Without any of the pictures, set down the data below exactly.

_____

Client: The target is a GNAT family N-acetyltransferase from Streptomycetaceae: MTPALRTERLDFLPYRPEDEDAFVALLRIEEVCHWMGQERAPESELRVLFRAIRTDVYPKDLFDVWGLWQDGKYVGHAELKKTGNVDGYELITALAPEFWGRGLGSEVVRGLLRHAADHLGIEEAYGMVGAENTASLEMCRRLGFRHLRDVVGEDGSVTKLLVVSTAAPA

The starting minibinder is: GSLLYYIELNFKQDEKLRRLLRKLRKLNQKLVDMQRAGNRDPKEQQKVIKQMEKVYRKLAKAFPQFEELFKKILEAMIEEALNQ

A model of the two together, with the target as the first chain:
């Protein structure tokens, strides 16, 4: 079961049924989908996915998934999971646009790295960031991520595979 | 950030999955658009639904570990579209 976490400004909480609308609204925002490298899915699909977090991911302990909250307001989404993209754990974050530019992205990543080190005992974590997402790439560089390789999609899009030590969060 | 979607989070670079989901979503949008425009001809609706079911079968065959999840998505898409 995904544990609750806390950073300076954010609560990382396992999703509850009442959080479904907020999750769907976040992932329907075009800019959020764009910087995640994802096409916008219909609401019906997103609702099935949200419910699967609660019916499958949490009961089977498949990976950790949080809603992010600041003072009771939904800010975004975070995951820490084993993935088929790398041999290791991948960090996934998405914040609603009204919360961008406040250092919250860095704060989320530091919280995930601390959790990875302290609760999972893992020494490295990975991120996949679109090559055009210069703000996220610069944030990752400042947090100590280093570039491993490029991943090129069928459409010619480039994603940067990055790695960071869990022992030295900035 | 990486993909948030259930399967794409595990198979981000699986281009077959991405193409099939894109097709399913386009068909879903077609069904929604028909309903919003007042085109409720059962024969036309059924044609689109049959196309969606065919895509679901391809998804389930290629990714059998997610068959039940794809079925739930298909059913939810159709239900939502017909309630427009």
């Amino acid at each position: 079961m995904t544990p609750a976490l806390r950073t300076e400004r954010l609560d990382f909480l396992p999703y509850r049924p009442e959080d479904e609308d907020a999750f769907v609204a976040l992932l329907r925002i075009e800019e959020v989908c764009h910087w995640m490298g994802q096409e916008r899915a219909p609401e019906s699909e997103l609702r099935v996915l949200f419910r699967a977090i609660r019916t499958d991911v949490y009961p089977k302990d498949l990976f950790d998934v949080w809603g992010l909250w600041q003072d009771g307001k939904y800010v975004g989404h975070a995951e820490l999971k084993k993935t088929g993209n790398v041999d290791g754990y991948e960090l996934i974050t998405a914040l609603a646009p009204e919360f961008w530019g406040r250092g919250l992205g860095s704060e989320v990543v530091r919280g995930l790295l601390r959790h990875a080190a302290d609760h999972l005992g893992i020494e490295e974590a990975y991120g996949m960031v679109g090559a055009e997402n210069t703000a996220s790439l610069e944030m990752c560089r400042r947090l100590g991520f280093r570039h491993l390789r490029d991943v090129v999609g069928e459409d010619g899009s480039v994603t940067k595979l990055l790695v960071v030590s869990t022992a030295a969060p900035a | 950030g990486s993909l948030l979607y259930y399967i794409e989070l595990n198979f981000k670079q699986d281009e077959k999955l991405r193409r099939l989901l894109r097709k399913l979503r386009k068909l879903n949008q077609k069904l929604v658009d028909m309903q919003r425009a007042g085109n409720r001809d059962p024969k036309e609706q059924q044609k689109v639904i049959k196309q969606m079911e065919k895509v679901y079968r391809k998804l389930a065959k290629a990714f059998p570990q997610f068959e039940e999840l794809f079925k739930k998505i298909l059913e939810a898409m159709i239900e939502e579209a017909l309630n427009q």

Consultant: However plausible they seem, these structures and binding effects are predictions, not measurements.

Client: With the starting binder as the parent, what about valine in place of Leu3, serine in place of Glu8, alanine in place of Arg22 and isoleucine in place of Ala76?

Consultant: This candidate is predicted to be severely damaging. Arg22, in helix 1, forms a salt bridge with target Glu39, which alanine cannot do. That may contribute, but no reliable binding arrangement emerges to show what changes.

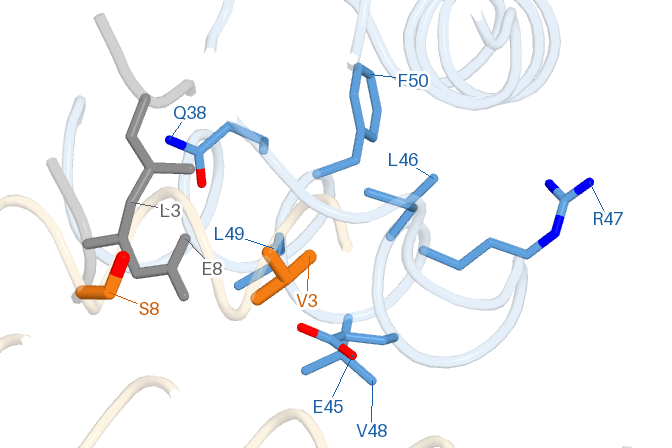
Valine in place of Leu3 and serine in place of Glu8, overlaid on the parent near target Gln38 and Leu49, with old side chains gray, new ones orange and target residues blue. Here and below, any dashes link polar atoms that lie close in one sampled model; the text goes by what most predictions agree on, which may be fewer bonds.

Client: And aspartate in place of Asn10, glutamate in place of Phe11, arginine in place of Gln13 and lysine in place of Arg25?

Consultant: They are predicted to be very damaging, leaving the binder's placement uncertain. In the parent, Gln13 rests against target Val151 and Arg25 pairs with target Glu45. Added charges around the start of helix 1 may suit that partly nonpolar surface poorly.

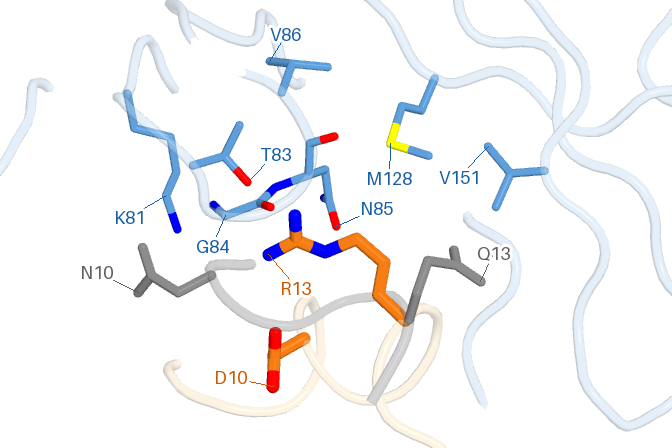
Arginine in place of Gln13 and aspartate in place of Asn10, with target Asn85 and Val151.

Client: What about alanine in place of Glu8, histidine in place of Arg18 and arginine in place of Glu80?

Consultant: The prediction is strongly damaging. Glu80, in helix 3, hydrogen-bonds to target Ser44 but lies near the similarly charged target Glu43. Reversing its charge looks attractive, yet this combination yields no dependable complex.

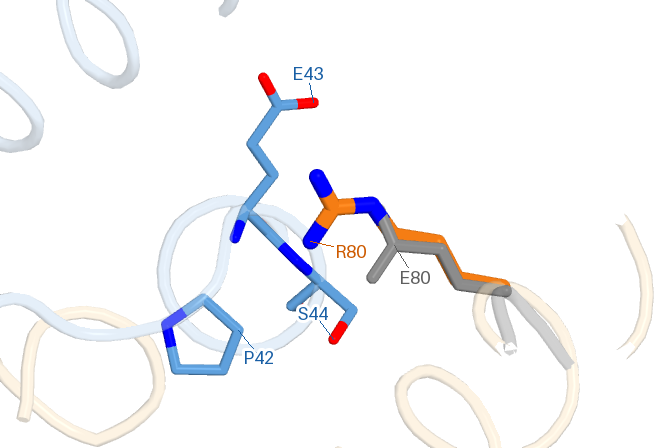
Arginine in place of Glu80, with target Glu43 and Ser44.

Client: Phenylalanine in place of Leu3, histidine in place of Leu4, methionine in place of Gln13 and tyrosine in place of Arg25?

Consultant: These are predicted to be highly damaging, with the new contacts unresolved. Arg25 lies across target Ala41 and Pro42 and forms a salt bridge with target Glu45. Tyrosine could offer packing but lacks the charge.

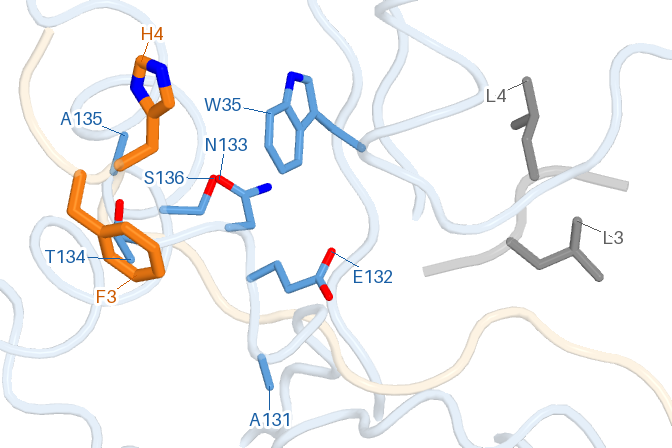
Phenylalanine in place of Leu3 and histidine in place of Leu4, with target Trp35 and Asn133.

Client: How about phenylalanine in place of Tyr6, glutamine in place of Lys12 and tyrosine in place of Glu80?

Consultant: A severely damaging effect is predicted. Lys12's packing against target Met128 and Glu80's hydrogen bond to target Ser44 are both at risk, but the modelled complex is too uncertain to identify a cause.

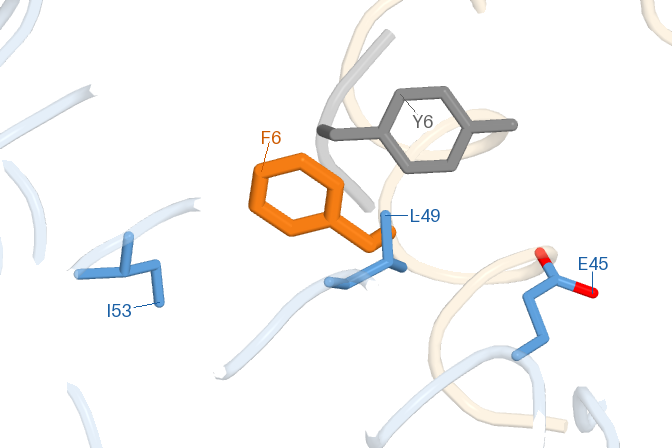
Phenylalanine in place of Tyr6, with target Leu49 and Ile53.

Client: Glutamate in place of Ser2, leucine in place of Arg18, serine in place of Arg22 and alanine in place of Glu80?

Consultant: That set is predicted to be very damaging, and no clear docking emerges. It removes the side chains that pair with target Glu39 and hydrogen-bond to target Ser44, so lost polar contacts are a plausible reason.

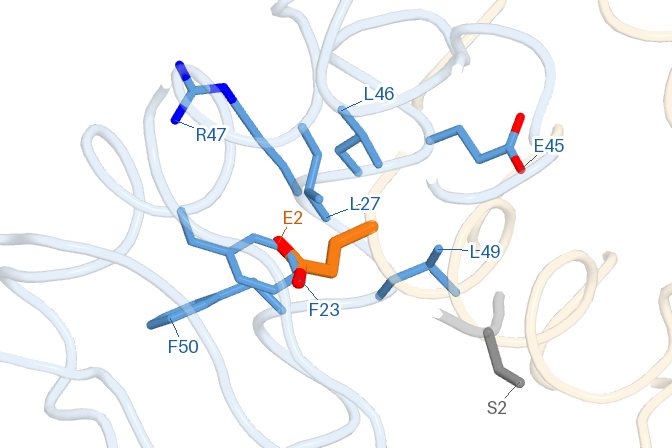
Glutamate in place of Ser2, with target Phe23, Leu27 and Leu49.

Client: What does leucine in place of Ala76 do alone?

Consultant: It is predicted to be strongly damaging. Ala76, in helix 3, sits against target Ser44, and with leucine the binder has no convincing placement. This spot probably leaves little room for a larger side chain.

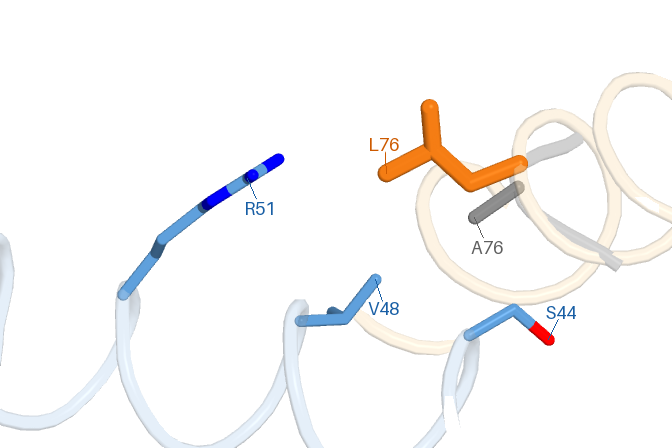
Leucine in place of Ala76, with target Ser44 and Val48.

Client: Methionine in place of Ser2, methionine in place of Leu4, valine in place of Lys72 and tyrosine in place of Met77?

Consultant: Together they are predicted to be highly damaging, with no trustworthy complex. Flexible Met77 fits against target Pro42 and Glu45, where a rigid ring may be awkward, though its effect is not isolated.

_____

* [WRITTEN ANSWER]
Client: The target is a GNAT family N-acetyltransferase from Streptomycetaceae: MTPALRTERLDFLPYRPEDEDAFVALLRIEEVCHWMGQERAPESELRVLFRAIRTDVYPKDLFDVWGLWQDGKYVGHAELKKTGNVDGYELITALAPEFWGRGLGSEVVRGLLRHAADHLGIEEAYGMVGAENTASLEMCRRLGFRHLRDVVGEDGSVTKLLVVSTAAPA

The starting minibinder is: GSLLYYIELNFKQDEKLRRLLRKLRKLNQKLVDMQRAGNRDPKEQQKVIKQMEKVYRKLAKAFPQFEELFKKILEAMIEEALNQ

A model of the two together, with the target as the first chain:
């Protein structure tokens, strides 16, 4: 079961049924989908996915998934999971646009790295960031991520595979 | 950030999955658009639904570990579209 976490400004909480609308609204925002490298899915699909977090991911302990909250307001989404993209754990974050530019992205990543080190005992974590997402790439560089390789999609899009030590969060 | 979607989070670079989901979503949008425009001809609706079911079968065959999840998505898409 995904544990609750806390950073300076954010609560990382396992999703509850009442959080479904907020999750769907976040992932329907075009800019959020764009910087995640994802096409916008219909609401019906997103609702099935949200419910699967609660019916499958949490009961089977498949990976950790949080809603992010600041003072009771939904800010975004975070995951820490084993993935088929790398041999290791991948960090996934998405914040609603009204919360961008406040250092919250860095704060989320530091919280995930601390959790990875302290609760999972893992020494490295990975991120996949679109090559055009210069703000996220610069944030990752400042947090100590280093570039491993490029991943090129069928459409010619480039994603940067990055790695960071869990022992030295900035 | 990486993909948030259930399967794409595990198979981000699986281009077959991405193409099939894109097709399913386009068909879903077609069904929604028909309903919003007042085109409720059962024969036309059924044609689109049959196309969606065919895509679901391809998804389930290629990714059998997610068959039940794809079925739930298909059913939810159709239900939502017909309630427009």
């Amino acid at each position: 079961m995904t544990p609750a976490l806390r950073t300076e400004r954010l609560d990382f909480l396992p999703y509850r049924p009442e959080d479904e609308d907020a999750f769907v609204a976040l992932l329907r925002i075009e800019e959020v989908c764009h910087w995640m490298g994802q096409e916008r899915a219909p609401e019906s699909e997103l609702r099935v996915l949200f419910r699967a977090i609660r019916t499958d991911v949490y009961p089977k302990d498949l990976f950790d998934v949080w809603g992010l909250w600041q003072d009771g307001k939904y800010v975004g989404h975070a995951e820490l999971k084993k993935t088929g993209n790398v041999d290791g754990y991948e960090l996934i974050t998405a914040l609603a646009p009204e919360f961008w530019g406040r250092g919250l992205g860095s704060e989320v990543v530091r919280g995930l790295l601390r959790h990875a080190a302290d609760h999972l005992g893992i020494e490295e974590a990975y991120g996949m960031v679109g090559a055009e997402n210069t703000a996220s790439l610069e944030m990752c560089r400042r947090l100590g991520f280093r570039h491993l390789r490029d991943v090129v999609g069928e459409d010619g899009s480039v994603t940067k595979l990055l790695v960071v030590s869990t022992a030295a969060p900035a | 950030g990486s993909l948030l979607y259930y399967i794409e989070l595990n198979f981000k670079q699986d281009e077959k999955l991405r193409r099939l989901l894109r097709k399913l979503r386009k068909l879903n949008q077609k069904l929604v658009d028909m309903q919003r425009a007042g085109n409720r001809d059962p024969k036309e609706q059924q044609k689109v639904i049959k196309q969606m079911e065919k895509v679901y079968r391809k998804l389930a065959k290629a990714f059998p570990q997610f068959e039940e999840l794809f079925k739930k998505i298909l059913e939810a898409m159709i239900e939502e579209a017909l309630n427009q």

Consultant: However plausible they seem, these structures and binding effects are predictions, not measurements.

Client: With the starting binder as the parent, what about valine in place of Leu3, serine in place of Glu8, alanine in place of Arg22 and isoleucine in place of Ala76?

Consultant: This candidate is predicted to be severely damaging. Arg22, in helix 1, forms a salt bridge with target Glu39, which alanine cannot do. That may contribute, but no reliable binding arrangement emerges to show what changes.

Valine in place of Leu3 and serine in place of Glu8, overlaid on the parent near target Gln38 and Leu49, with old side chains gray, new ones orange and target residues blue. Here and below, any dashes link polar atoms that lie close in one sampled model; the text goes by what most predictions agree on, which may be fewer bonds.

Client: And aspartate in place of Asn10, glutamate in place of Phe11, arginine in place of Gln13 and lysine in place of Arg25?

Consultant: They are predicted to be very damaging, leaving the binder's placement uncertain. In the parent, Gln13 rests against target Val151 and Arg25 pairs with target Glu45. Added charges around the start of helix 1 may suit that partly nonpolar surface poorly.

Arginine in place of Gln13 and aspartate in place of Asn10, with target Asn85 and Val151.

Client: What about alanine in place of Glu8, histidine in place of Arg18 and arginine in place of Glu80?

Consultant: The prediction is strongly damaging. Glu80, in helix 3, hydrogen-bonds to target Ser44 but lies near the similarly charged target Glu43. Reversing its charge looks attractive, yet this combination yields no dependable complex.

Arginine in place of Glu80, with target Glu43 and Ser44.

Client: Phenylalanine in place of Leu3, histidine in place of Leu4, methionine in place of Gln13 and tyrosine in place of Arg25?

Consultant: These are predicted to be highly damaging, with the new contacts unresolved. Arg25 lies across target Ala41 and Pro42 and forms a salt bridge with target Glu45. Tyrosine could offer packing but lacks the charge.

Phenylalanine in place of Leu3 and histidine in place of Leu4, with target Trp35 and Asn133.

Client: How about phenylalanine in place of Tyr6, glutamine in place of Lys12 and tyrosine in place of Glu80?

Consultant: A severely damaging effect is predicted. Lys12's packing against target Met128 and Glu80's hydrogen bond to target Ser44 are both at risk, but the modelled complex is too uncertain to identify a cause.

Phenylalanine in place of Tyr6, with target Leu49 and Ile53.

Client: Glutamate in place of Ser2, leucine in place of Arg18, serine in place of Arg22 and alanine in place of Glu80?

Consultant: That set is predicted to be very damaging, and no clear docking emerges. It removes the side chains that pair with target Glu39 and hydrogen-bond to target Ser44, so lost polar contacts are a plausible reason.

Glutamate in place of Ser2, with target Phe23, Leu27 and Leu49.

Client: What does leucine in place of Ala76 do alone?

Consultant: It is predicted to be strongly damaging. Ala76, in helix 3, sits against target Ser44, and with leucine the binder has no convincing placement. This spot probably leaves little room for a larger side chain.

Leucine in place of Ala76, with target Ser44 and Val48.

Client: Methionine in place of Ser2, methionine in place of Leu4, valine in place of Lys72 and tyrosine in place of Met77?

Consultant: Together they are predicted to be highly damaging, with no trustworthy complex. Flexible Met77 fits against target Pro42 and Glu45, where a rigid ring may be awkward, though its effect is not isolated.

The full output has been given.